PROBLEM DETAILS:
Tally the lines of the entries below that hold the word "helix", and please give only the total.

TASK INPUT:
==================================================

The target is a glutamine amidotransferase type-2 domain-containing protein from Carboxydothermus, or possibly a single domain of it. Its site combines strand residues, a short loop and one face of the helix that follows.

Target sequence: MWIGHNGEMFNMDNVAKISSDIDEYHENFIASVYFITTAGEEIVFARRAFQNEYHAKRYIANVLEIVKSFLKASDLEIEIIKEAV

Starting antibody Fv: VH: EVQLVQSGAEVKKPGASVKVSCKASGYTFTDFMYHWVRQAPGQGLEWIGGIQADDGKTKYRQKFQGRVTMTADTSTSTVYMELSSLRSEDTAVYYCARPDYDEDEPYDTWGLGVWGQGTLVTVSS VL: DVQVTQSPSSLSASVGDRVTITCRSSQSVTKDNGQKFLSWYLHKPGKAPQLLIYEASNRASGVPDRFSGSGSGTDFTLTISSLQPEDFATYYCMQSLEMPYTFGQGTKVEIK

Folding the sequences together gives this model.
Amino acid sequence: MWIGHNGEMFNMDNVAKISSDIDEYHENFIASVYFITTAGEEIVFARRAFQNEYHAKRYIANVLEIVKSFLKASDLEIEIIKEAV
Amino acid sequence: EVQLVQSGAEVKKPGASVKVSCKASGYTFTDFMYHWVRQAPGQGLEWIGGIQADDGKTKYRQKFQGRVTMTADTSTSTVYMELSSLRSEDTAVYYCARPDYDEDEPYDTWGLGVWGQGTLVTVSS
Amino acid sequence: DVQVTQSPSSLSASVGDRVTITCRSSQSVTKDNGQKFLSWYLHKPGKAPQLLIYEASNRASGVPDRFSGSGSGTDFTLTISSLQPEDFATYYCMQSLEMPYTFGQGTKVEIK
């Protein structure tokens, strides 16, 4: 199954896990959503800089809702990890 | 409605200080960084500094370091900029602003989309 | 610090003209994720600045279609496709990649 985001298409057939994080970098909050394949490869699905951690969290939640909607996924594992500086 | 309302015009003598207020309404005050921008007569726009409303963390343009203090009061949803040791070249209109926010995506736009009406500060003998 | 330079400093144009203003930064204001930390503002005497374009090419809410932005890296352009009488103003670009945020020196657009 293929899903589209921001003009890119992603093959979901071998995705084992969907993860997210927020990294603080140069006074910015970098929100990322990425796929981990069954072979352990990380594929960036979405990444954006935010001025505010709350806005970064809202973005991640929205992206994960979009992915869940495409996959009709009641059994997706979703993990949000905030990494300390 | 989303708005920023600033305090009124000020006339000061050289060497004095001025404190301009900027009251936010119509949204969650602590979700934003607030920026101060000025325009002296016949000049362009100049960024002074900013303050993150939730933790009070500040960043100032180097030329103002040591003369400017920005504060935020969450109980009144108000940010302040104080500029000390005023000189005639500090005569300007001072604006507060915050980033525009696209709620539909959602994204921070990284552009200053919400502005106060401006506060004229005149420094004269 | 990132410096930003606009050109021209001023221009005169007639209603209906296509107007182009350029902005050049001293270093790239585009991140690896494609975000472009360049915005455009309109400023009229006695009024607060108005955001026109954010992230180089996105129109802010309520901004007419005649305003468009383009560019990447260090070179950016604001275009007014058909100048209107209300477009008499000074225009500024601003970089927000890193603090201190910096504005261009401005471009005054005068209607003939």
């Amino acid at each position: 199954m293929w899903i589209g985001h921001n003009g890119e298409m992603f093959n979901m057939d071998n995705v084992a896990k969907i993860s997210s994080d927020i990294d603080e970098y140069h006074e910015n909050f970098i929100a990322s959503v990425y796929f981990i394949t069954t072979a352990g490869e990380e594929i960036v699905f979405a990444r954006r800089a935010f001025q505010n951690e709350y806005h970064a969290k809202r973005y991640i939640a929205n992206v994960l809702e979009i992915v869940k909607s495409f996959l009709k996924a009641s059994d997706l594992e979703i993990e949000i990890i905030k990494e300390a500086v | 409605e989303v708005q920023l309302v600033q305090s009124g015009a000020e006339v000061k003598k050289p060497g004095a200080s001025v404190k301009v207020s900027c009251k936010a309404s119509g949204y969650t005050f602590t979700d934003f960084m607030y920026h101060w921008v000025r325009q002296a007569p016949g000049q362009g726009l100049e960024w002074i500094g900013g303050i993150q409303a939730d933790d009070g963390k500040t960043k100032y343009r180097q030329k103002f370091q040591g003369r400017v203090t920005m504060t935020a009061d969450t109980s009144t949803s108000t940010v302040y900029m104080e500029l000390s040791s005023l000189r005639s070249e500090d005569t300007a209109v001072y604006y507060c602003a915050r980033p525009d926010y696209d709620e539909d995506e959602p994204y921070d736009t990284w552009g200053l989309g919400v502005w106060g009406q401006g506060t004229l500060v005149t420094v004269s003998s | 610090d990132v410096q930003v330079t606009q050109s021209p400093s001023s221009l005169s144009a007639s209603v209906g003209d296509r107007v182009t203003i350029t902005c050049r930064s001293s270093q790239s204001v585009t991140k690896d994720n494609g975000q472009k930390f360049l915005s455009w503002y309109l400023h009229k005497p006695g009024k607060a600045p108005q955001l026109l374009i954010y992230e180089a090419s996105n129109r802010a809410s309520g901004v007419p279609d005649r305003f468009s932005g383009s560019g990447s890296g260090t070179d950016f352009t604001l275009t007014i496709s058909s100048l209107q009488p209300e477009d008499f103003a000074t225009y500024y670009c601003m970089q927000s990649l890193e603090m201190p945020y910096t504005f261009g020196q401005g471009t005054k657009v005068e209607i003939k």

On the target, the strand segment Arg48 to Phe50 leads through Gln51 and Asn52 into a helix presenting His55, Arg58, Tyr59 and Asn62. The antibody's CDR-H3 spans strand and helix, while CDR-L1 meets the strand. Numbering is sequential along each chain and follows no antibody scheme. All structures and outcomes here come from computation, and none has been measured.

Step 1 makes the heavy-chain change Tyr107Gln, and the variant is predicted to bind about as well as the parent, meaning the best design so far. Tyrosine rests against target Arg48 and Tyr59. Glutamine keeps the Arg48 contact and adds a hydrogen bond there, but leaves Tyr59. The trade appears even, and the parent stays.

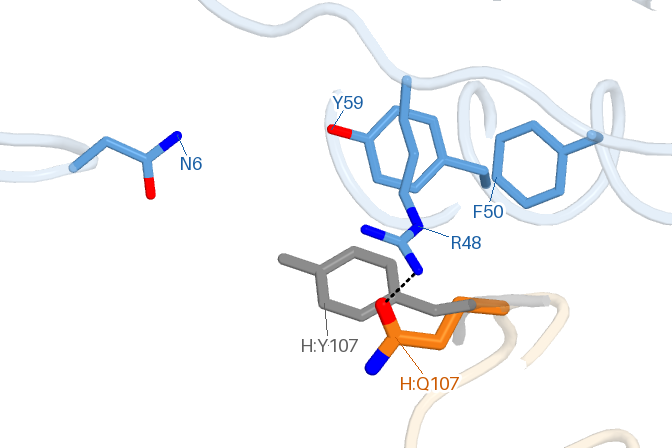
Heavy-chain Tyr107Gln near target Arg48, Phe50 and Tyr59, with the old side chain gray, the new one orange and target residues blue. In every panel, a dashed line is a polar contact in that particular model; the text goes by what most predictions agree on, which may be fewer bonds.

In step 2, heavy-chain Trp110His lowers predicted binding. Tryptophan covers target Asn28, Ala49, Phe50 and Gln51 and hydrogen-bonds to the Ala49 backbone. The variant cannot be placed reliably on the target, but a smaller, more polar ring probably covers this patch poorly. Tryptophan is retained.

==================================================

COMPLETED EXERCISE:
2